Daneben ist der Abschluss einer privaten Zusatzversicherung möglich. Diese bietet z.B. private Behandlung im Krankenhaus oder zusätzliche Behandlungsverfahren an. Die Beiträge sind nicht einheitlich sondern risiko- und altersorientiert, es gibt keinen Anspruch auf Mitgliedschaft für Versicherte und keine staatlichen Beihilfen für Versicherte. Von 1997 bis 2001 sind die Leistungen der Privatversicherer von 475,9 Mio. SFr. auf 2353,3 Mio. Fr. gestiegen, wogegen im gleichen Zeitraum die Leistungen der sozialen Krankenversicherung von 3288,3 Mio. Fr. auf 1576,7 Mio. Fr. gesunken sind (vgl. Kocher/Oggier 2004, S.166-170).

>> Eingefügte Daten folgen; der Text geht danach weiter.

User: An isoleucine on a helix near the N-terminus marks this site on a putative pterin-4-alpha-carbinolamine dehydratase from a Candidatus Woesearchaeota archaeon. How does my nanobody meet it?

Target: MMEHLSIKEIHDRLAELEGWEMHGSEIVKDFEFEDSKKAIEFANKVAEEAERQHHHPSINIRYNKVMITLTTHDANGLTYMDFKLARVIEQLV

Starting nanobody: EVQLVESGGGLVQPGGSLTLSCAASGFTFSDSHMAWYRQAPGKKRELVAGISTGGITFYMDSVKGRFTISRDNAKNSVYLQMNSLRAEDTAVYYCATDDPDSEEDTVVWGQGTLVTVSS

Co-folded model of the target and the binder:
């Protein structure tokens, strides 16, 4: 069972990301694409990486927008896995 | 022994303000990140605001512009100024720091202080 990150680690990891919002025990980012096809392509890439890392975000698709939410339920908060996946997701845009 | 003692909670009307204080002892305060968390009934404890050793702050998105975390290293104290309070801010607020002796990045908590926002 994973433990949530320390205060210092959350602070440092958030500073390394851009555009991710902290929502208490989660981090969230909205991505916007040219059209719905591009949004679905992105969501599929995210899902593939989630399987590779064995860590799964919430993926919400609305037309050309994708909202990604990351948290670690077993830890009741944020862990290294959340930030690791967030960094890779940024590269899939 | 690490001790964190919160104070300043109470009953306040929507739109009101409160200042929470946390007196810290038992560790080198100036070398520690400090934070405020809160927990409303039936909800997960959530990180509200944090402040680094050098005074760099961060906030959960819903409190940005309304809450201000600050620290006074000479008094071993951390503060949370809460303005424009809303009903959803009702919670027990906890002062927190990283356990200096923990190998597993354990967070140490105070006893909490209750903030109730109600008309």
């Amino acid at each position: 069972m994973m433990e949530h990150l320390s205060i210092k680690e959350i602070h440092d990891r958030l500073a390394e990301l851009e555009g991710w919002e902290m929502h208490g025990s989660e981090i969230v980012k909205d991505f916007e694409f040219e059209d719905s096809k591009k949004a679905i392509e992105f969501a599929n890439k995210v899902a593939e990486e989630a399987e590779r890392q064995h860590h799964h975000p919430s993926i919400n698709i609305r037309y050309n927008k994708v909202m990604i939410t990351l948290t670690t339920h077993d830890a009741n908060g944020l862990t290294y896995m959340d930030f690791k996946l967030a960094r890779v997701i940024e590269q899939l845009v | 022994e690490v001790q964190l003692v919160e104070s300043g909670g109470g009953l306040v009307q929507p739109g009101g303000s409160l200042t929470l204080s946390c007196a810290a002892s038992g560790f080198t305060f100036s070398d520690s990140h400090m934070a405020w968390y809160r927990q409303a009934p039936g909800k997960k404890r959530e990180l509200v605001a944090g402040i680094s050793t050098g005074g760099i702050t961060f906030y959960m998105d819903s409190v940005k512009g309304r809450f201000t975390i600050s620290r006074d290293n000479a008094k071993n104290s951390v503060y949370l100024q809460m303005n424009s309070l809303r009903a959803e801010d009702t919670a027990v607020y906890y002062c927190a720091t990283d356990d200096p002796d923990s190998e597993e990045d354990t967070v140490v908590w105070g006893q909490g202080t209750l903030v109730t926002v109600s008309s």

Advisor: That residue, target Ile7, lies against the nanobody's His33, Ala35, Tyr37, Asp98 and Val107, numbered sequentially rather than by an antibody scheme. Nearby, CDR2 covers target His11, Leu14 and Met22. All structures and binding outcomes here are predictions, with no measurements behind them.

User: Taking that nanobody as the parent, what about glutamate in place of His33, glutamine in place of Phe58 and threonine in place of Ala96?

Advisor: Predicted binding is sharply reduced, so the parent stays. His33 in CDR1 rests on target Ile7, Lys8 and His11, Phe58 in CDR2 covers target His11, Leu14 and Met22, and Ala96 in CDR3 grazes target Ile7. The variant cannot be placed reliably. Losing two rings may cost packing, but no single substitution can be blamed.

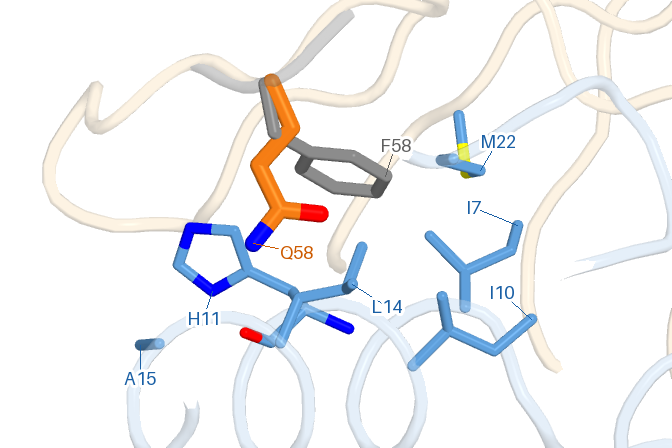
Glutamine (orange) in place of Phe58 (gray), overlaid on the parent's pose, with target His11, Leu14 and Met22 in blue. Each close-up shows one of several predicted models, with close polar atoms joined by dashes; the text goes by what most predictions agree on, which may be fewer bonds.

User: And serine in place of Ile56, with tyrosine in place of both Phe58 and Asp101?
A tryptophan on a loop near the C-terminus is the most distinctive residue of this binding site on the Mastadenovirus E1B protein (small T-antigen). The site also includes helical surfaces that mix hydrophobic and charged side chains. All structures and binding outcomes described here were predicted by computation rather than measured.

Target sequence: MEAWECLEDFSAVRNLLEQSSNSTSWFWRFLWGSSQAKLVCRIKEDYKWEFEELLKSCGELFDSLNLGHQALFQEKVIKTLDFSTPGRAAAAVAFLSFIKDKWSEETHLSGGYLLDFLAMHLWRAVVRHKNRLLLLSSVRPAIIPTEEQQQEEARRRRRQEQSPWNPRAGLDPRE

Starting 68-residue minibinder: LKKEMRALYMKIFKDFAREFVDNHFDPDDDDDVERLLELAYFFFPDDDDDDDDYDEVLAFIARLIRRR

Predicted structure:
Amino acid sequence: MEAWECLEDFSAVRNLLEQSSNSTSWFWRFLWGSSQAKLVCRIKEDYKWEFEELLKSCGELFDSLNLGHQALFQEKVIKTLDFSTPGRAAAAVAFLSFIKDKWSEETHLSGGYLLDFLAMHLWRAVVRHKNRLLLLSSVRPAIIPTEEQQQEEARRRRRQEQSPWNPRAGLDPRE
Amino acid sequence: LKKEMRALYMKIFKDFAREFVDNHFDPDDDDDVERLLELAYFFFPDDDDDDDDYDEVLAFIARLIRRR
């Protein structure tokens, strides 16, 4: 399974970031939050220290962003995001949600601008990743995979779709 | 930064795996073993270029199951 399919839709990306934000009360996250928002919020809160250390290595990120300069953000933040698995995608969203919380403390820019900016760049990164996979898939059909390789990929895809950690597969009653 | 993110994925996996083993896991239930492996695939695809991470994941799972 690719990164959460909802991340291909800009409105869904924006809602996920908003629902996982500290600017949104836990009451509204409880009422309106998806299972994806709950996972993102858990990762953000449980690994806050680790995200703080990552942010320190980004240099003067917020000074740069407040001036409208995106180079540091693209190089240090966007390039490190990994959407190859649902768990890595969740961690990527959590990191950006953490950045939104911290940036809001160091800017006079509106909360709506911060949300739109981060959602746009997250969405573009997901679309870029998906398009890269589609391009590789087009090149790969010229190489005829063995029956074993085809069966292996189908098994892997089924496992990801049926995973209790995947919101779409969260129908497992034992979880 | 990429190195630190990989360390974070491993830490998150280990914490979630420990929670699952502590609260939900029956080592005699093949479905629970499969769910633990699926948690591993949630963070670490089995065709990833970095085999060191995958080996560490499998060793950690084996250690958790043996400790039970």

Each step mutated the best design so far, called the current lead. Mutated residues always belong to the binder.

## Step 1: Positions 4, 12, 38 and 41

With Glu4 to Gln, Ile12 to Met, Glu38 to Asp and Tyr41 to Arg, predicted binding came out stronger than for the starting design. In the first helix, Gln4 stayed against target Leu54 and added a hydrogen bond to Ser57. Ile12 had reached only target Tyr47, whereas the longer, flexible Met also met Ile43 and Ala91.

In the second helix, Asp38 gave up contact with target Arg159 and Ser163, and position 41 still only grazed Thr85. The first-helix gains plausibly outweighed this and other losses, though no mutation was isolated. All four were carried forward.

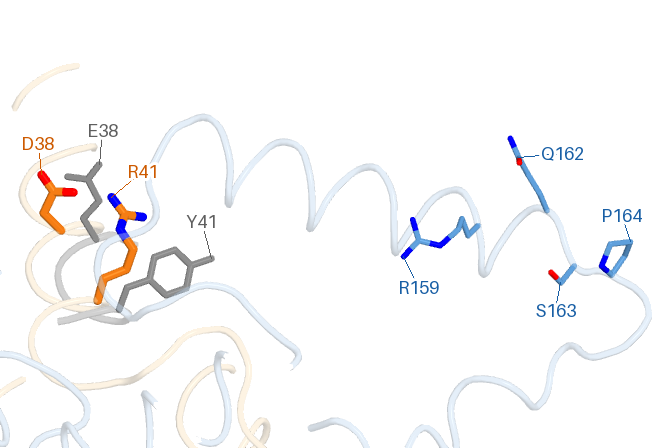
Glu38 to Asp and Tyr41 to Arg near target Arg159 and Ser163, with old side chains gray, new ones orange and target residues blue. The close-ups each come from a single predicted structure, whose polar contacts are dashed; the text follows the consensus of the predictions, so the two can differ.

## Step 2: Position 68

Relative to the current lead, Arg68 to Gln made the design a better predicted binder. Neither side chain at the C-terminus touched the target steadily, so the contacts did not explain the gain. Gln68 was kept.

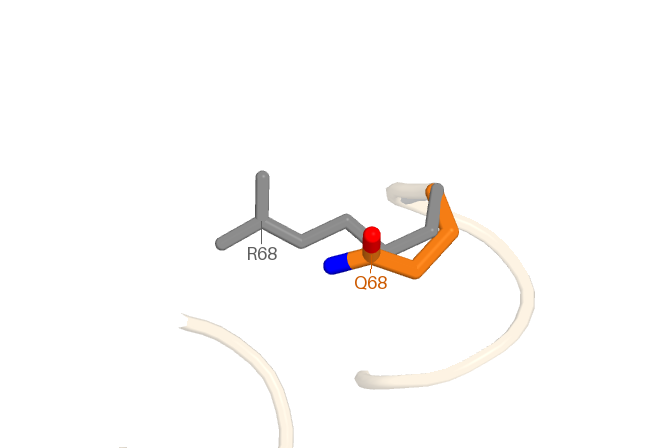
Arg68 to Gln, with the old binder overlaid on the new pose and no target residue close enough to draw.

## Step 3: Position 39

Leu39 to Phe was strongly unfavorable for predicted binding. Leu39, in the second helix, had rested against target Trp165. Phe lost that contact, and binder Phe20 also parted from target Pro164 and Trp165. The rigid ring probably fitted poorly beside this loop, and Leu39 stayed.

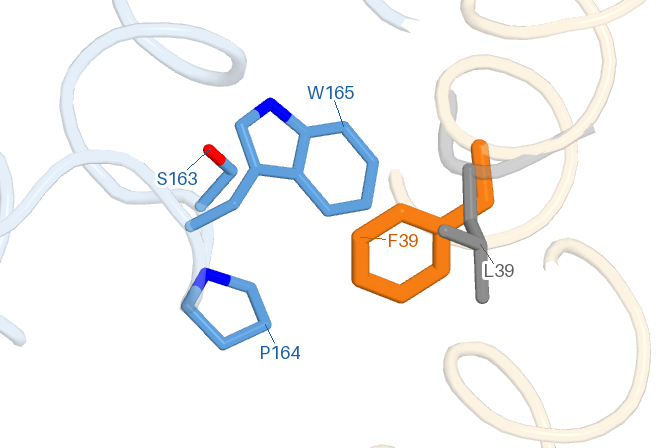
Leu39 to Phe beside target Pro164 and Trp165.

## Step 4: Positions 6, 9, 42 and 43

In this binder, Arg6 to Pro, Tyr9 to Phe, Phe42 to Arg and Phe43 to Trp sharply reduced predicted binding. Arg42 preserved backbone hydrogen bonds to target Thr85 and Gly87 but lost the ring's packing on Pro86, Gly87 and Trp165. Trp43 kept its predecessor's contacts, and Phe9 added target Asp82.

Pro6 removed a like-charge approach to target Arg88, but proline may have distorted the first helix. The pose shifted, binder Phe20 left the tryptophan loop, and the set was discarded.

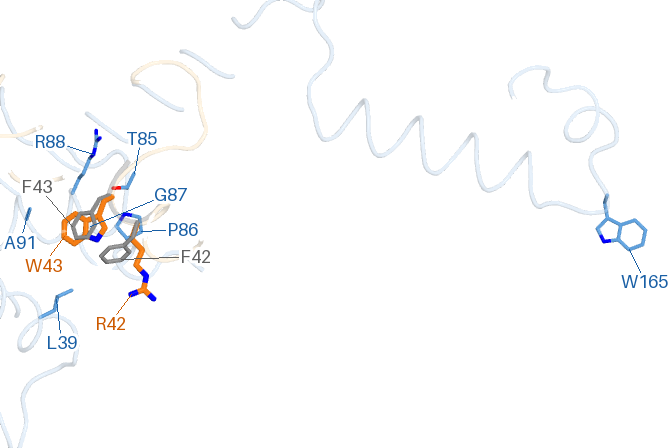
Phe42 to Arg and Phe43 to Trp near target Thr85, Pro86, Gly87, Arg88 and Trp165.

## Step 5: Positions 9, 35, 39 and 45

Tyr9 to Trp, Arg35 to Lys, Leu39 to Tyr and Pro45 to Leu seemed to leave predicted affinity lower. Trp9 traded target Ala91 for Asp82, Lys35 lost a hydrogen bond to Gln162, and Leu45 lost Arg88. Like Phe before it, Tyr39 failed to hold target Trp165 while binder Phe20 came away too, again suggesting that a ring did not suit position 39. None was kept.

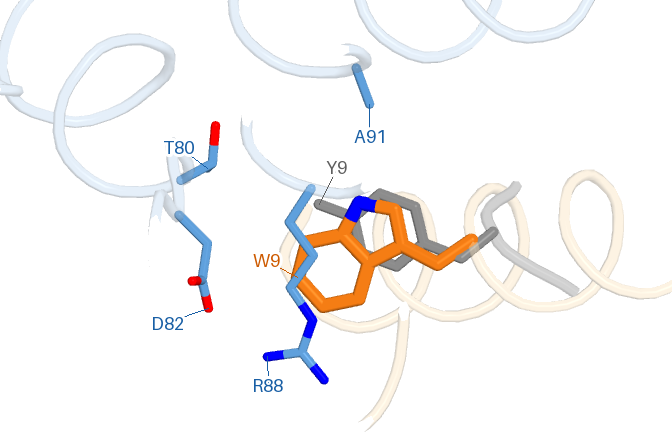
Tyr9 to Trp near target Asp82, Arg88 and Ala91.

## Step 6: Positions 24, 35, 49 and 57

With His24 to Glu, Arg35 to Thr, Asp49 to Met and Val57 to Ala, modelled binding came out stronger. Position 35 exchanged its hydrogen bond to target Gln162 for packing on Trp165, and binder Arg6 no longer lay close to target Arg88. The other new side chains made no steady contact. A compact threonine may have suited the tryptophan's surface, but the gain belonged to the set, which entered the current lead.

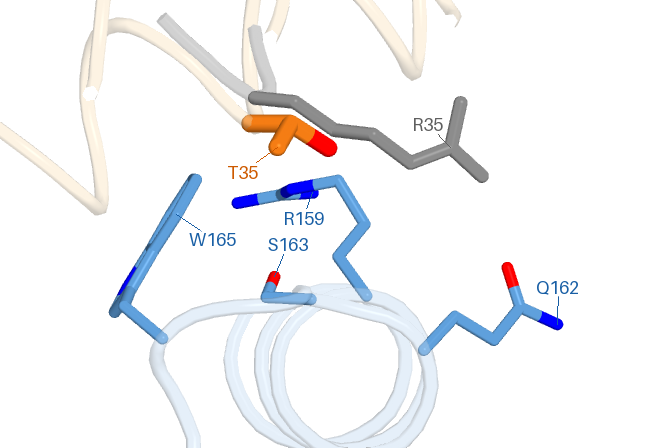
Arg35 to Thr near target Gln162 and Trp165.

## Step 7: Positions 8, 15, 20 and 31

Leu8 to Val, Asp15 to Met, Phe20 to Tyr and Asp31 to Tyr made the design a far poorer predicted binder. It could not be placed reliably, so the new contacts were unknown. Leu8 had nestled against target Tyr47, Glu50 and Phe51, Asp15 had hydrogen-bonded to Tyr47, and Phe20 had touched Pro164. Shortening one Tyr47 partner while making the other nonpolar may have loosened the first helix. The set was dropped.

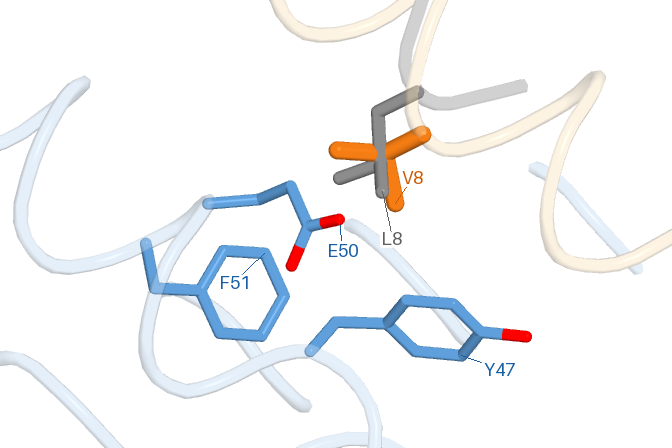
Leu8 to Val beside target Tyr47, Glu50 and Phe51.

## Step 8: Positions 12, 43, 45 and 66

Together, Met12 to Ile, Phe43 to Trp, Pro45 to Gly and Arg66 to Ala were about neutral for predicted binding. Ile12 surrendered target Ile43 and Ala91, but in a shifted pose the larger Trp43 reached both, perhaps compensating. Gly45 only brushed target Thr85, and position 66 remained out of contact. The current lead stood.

Falls ein Patient über eine Zusatzversicherung verfügt, hat er dennoch Anspruch auf Leistungen aus der sozialen Krankenversicherung.
Die wirtschaftliche Belastung durch die Finanzierung des Gesundheitswesens trifft vornehmlich die Privathaushalte. So sind diese mit 68,2%, die öffentliche Hand mit 25,4% und die Unternehmen mit 6,4% im Jahr 2000 belastet worden. Bezogen auf die Gesamtkosten trugen 2000 die öffentliche Hand 15,2%, die gesetzliche (obligatorische) Krankenpflegeversicherung 32,4%, die privaten Versicherungen 10,5%, Sozialversicherungen (wie Unfallversicherungen) 8% und die Privathaushalte 33,9% der Kosten. Bei letzteren machten die direkten Zahlungen (out of pocket) ca. 27,5% aus, weitere 5,4% fielen für die Kostenbeteiligung der Krankenversicherung an (vgl. Kocher/Oggier 2004, S.120f).
Gerade diese Mischfinanzierung ist es also, die das System auch für Unternehmen interessant werden lässt.